- Items listed in a dataset -
*** Block opens ***
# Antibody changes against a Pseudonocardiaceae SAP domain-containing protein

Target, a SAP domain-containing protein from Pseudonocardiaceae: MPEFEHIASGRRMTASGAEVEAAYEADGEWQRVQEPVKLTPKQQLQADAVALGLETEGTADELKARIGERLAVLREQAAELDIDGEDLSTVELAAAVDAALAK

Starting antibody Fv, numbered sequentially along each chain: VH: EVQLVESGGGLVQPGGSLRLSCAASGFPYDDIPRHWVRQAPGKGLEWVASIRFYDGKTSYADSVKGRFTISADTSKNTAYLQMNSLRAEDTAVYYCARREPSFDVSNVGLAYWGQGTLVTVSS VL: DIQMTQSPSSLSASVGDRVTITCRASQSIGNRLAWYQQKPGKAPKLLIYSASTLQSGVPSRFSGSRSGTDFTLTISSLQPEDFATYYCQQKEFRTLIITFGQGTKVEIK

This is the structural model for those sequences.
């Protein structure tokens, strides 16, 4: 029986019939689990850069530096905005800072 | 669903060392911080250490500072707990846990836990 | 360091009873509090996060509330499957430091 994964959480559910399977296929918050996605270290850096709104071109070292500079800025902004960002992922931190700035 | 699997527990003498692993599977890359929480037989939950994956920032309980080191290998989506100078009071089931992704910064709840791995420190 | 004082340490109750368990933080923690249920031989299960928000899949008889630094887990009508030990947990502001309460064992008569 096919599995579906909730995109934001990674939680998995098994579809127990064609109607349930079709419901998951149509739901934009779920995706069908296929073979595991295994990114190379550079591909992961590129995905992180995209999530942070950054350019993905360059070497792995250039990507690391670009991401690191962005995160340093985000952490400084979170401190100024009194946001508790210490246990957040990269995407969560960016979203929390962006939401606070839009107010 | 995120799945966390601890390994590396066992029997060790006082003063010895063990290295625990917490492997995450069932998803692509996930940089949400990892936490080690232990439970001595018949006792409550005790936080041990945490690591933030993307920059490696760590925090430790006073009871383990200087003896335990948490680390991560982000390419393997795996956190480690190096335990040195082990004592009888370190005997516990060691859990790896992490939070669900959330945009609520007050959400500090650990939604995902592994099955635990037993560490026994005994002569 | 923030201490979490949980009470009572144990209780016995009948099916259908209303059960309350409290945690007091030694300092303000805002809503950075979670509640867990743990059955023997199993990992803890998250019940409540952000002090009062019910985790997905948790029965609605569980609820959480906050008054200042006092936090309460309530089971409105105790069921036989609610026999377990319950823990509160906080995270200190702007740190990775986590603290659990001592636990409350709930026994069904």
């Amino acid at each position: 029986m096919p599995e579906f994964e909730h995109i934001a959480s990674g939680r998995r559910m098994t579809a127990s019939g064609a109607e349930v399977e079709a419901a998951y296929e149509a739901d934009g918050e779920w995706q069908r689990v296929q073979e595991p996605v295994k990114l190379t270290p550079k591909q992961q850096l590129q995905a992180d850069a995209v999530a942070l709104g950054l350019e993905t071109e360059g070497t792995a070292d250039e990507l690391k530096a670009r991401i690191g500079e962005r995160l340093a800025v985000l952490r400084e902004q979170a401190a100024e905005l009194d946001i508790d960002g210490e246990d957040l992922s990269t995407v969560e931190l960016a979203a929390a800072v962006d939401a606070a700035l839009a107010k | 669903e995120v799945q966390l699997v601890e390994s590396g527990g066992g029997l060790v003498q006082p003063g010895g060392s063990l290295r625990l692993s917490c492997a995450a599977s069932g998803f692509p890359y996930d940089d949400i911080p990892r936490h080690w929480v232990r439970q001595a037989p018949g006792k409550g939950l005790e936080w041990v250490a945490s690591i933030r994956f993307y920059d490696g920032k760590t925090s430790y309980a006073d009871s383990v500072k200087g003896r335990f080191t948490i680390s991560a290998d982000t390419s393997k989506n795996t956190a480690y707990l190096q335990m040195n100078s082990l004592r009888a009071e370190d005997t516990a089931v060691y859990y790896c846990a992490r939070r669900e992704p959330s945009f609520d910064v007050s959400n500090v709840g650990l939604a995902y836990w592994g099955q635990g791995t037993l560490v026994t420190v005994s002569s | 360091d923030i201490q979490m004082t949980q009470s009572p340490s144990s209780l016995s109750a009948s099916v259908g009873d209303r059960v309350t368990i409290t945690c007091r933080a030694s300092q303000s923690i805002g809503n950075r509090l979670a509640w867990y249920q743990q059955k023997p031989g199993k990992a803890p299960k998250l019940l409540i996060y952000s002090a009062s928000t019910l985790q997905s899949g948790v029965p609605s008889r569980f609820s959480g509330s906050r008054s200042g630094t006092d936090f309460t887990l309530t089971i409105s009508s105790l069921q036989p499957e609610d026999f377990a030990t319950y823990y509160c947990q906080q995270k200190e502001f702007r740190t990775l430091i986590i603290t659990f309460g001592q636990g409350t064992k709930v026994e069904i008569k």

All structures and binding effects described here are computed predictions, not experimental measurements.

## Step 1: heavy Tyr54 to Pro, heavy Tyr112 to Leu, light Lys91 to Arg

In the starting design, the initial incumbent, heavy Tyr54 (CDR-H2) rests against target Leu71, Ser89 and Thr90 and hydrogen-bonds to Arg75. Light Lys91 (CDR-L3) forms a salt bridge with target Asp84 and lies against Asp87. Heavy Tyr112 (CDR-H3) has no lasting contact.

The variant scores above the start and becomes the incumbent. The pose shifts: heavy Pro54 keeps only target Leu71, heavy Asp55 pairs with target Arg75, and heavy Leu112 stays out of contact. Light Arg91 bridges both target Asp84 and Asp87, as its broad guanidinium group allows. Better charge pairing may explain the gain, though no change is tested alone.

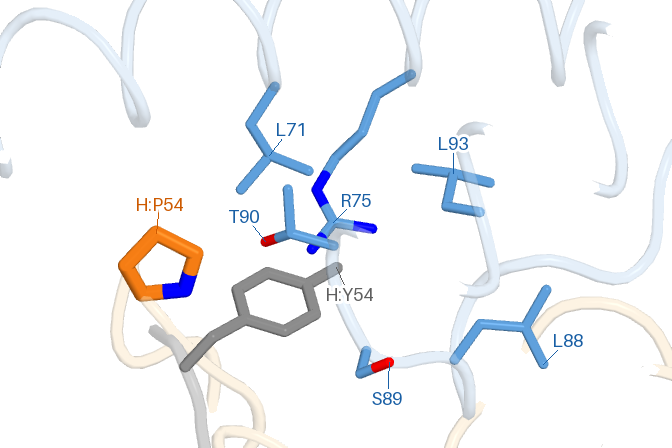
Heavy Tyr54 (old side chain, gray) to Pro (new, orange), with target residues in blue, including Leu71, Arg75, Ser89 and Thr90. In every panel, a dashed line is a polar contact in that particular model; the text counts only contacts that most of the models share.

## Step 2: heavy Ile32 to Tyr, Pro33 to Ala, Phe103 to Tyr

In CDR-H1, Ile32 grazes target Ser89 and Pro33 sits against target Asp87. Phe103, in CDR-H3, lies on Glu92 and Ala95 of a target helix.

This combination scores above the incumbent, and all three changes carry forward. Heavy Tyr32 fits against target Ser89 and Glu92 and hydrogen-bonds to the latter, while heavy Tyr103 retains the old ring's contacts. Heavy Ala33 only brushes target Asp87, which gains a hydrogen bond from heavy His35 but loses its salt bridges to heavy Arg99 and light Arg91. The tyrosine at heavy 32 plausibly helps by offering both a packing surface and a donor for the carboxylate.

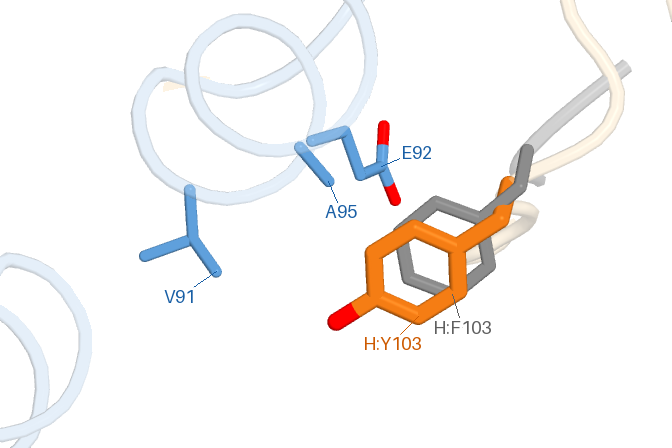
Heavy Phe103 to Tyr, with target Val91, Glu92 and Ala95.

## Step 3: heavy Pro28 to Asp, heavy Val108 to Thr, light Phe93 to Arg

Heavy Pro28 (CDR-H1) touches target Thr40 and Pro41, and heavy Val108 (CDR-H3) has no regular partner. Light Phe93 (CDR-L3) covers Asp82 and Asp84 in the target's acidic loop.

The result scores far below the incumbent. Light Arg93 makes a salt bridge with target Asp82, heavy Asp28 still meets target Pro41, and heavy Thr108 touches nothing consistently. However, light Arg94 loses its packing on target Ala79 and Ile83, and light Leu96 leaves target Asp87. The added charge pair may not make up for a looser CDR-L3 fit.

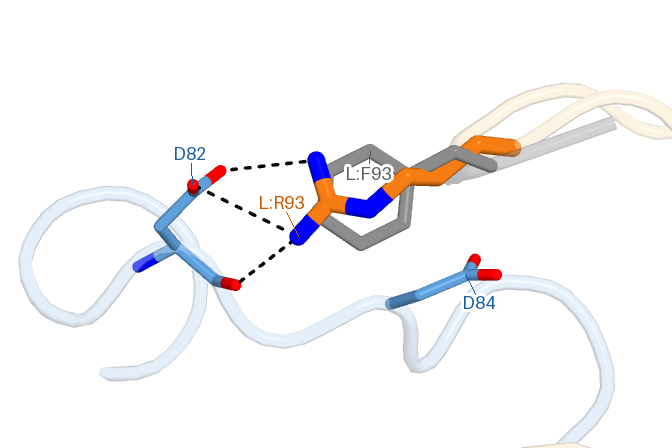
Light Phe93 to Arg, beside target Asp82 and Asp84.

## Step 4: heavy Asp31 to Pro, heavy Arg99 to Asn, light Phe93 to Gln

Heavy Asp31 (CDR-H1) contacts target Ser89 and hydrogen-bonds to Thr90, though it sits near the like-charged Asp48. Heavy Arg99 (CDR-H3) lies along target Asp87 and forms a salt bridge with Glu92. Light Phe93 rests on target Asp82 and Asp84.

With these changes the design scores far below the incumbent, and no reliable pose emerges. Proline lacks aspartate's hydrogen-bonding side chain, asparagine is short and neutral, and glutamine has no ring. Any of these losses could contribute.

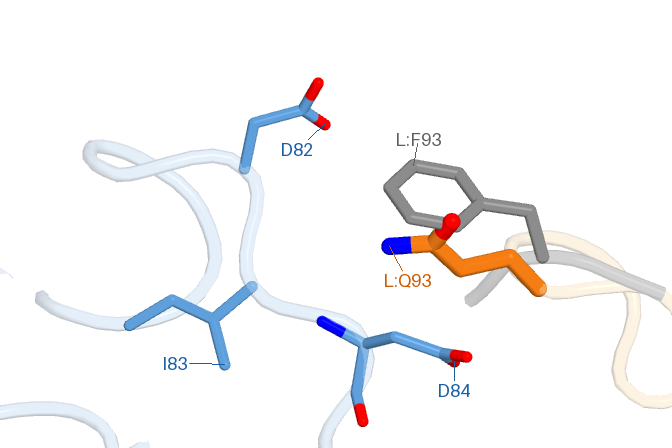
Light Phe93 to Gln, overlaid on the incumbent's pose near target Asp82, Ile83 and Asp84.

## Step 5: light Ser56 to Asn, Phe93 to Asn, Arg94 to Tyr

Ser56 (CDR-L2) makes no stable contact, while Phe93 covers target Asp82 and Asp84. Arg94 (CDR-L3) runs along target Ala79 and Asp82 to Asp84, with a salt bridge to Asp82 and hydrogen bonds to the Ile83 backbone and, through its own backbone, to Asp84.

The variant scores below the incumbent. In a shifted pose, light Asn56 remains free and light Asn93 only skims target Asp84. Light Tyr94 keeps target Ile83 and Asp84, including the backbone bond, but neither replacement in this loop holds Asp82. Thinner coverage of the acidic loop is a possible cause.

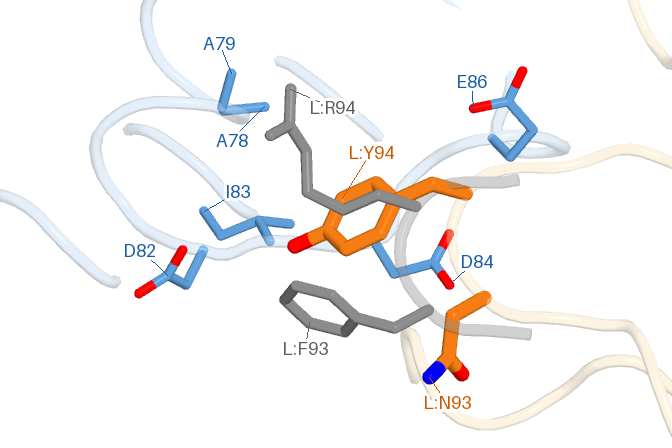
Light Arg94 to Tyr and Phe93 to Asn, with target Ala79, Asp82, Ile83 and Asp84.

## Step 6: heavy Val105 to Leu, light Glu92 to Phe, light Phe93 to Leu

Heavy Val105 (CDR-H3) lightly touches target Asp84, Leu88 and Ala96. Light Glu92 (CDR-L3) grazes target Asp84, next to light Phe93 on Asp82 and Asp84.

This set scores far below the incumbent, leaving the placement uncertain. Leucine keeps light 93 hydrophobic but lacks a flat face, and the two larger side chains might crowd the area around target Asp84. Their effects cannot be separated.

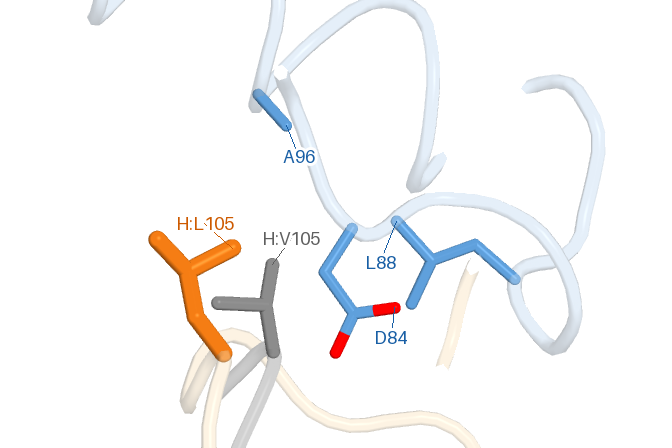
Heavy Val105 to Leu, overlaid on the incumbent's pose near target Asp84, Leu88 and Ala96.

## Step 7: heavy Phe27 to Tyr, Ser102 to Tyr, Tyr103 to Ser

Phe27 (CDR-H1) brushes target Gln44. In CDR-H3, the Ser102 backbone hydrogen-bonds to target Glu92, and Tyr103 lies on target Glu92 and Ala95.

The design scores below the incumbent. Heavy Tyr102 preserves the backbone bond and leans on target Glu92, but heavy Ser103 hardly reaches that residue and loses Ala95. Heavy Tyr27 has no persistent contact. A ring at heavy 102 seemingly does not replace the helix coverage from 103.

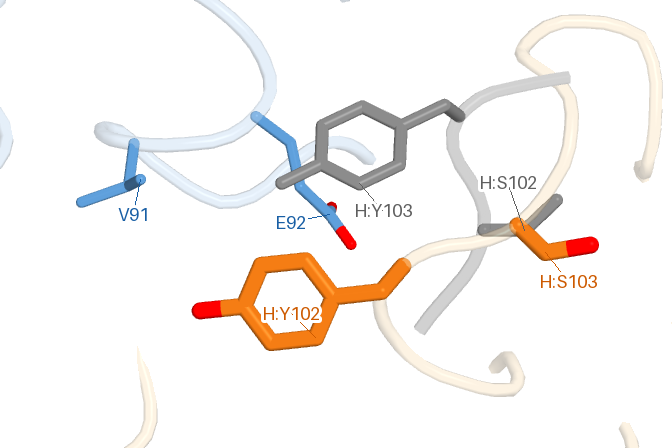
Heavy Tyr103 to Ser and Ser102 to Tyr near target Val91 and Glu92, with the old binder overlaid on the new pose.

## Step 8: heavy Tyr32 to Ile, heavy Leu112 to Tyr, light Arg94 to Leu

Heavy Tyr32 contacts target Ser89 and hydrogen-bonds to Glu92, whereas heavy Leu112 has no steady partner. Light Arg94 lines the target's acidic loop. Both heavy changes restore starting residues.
*** Block closes ***
- THE TASK -
Through the last line of the entries above, beginning at the line containing "Heavy Tyr103 to", transcribe each line exactly, both ends included and nothing more.

- EXERCISE RESULT -
Heavy Tyr103 to Ser and Ser102 to Tyr near target Val91 and Glu92, with the old binder overlaid on the new pose.

## Step 8: heavy Tyr32 to Ile, heavy Leu112 to Tyr, light Arg94 to Leu

Heavy Tyr32 contacts target Ser89 and hydrogen-bonds to Glu92, whereas heavy Leu112 has no steady partner. Light Arg94 lines the target's acidic loop. Both heavy changes restore starting residues.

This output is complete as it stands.